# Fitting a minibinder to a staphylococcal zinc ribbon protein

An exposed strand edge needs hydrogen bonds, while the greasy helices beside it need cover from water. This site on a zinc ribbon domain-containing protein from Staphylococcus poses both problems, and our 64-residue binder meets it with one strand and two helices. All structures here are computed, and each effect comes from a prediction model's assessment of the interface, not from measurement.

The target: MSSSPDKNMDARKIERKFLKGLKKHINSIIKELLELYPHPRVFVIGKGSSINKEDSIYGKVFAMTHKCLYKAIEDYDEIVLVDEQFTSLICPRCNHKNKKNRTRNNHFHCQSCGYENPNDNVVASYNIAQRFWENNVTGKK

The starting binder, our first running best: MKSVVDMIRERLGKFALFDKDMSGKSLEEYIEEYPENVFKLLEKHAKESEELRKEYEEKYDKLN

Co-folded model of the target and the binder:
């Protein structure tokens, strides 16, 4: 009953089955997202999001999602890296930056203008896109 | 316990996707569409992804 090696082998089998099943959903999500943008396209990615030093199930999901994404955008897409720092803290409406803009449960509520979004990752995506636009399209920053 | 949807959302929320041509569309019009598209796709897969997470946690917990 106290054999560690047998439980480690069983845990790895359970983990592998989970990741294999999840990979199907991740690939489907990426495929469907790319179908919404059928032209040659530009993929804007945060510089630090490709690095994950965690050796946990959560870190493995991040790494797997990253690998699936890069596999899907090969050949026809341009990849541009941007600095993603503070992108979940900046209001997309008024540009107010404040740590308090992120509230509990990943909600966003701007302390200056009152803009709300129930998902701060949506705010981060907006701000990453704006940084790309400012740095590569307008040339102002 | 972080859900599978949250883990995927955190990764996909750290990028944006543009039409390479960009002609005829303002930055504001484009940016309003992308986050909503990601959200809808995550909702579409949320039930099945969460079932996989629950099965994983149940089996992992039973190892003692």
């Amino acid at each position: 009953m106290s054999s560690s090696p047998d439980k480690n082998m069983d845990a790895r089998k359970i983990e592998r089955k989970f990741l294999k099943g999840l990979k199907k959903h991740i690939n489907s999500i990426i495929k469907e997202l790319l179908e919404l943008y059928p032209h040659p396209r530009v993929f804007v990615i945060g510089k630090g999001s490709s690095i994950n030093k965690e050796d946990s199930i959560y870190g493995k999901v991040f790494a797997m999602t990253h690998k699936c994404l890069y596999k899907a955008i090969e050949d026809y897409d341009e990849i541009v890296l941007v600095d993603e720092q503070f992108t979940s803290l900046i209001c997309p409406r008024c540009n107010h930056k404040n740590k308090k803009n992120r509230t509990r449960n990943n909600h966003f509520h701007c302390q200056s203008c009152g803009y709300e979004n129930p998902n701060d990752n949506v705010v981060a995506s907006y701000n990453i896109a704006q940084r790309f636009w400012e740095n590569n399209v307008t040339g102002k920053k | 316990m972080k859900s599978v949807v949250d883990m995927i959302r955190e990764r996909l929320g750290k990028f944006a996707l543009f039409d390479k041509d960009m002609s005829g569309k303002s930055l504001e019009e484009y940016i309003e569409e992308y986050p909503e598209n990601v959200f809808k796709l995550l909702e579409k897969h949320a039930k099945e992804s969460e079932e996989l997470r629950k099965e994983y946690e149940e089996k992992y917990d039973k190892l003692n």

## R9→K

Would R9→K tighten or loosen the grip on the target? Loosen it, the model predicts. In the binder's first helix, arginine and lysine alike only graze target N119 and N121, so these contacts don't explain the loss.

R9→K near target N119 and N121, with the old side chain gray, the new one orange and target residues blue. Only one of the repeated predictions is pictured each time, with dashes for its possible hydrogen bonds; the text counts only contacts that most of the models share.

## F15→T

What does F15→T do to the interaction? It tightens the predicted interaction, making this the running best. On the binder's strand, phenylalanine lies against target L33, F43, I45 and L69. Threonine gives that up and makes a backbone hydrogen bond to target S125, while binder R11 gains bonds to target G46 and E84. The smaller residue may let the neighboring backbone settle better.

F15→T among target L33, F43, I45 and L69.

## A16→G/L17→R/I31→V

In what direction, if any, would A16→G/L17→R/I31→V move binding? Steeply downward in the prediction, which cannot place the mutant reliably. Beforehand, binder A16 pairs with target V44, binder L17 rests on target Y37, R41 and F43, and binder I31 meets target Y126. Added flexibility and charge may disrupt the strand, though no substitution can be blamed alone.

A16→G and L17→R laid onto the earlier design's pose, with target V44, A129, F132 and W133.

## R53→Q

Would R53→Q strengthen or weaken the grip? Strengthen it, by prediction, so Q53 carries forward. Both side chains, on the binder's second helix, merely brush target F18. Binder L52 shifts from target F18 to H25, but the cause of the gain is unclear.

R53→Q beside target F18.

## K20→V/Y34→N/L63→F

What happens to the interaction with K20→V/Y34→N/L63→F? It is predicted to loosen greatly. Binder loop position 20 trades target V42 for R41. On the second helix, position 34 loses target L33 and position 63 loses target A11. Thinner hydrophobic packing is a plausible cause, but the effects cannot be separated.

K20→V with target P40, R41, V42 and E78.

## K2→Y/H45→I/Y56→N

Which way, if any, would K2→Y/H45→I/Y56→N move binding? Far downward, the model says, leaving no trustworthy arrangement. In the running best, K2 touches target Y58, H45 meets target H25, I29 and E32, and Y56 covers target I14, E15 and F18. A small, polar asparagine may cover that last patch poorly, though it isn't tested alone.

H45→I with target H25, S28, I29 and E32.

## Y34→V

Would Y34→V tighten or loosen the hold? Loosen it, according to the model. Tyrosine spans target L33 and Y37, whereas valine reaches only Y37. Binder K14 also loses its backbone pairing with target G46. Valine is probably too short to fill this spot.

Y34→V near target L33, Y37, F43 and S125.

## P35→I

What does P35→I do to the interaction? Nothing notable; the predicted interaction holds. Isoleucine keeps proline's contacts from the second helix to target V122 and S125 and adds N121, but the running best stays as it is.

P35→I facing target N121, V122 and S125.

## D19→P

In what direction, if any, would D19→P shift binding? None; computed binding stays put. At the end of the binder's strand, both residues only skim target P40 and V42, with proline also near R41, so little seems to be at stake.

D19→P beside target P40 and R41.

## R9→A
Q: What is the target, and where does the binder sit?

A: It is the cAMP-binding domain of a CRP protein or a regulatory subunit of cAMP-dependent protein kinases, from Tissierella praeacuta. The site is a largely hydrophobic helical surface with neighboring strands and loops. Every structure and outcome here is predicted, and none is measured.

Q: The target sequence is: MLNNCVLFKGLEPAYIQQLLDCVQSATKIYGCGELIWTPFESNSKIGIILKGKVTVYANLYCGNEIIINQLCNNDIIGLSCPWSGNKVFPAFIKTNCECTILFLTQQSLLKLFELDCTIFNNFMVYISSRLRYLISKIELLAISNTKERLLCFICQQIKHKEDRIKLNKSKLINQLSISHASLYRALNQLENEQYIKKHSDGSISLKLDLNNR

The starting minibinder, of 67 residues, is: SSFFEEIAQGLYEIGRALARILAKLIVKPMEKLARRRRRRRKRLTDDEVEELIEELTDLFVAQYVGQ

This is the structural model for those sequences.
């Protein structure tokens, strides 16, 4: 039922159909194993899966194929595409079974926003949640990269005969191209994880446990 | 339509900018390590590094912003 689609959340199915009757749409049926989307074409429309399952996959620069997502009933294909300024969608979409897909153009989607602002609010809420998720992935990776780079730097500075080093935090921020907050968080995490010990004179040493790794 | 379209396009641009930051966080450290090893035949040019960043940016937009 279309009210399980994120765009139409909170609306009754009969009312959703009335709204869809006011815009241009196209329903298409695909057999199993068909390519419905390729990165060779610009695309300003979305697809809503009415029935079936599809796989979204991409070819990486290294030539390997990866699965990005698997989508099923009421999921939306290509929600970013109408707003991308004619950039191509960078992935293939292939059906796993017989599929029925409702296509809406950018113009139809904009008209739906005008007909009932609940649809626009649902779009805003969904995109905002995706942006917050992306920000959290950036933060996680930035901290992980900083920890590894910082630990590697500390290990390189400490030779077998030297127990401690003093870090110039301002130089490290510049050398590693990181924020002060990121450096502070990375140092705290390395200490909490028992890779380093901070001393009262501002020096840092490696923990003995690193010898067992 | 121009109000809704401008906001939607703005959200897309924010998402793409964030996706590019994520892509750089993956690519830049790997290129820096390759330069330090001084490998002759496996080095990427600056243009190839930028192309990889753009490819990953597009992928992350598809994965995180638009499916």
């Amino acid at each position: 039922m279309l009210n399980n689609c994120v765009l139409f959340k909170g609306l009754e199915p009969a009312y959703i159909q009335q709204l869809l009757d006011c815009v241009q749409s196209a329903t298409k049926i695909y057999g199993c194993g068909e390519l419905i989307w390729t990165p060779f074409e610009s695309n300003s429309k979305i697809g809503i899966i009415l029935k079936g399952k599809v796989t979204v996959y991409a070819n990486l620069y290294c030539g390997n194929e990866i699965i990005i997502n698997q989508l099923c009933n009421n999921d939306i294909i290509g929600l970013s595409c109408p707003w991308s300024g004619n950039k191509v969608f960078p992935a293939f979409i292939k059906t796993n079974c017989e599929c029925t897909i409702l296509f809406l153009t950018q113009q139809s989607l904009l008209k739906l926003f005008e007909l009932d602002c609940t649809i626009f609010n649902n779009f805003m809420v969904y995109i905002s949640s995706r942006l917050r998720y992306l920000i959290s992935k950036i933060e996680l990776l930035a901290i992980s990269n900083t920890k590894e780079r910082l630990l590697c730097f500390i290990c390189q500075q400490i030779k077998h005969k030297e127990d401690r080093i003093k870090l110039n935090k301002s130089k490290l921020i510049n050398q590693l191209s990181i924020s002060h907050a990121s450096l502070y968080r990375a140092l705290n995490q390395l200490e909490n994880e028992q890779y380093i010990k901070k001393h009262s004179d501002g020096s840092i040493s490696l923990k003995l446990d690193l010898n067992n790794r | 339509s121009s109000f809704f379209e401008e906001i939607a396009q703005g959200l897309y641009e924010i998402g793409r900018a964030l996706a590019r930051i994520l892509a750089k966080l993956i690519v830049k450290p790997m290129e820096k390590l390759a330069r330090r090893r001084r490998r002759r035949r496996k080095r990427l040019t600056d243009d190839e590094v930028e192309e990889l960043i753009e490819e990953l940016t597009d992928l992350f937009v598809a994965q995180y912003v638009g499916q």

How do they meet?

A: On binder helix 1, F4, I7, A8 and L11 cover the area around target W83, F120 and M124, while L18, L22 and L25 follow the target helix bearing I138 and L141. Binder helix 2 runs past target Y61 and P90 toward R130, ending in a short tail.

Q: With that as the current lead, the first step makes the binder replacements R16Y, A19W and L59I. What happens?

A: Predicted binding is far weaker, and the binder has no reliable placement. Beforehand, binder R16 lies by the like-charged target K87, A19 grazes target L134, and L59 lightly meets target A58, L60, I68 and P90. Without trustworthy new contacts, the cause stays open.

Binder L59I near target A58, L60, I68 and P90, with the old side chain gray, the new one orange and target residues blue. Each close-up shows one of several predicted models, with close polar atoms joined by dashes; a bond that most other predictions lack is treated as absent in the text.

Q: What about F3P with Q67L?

- [Aim of the task]
The response must consist solely of the lines from the first line of the entries through the line containing "An exposed strand", repeated exactly.

- [Response area]
# Fitting a minibinder to a staphylococcal zinc ribbon protein

An exposed strand edge needs hydrogen bonds, while the greasy helices beside it need cover from water. This site on a zinc ribbon domain-containing protein from Staphylococcus poses both problems, and our 64-residue binder meets it with one strand and two helices. All structures here are computed, and each effect comes from a prediction model's assessment of the interface, not from measurement.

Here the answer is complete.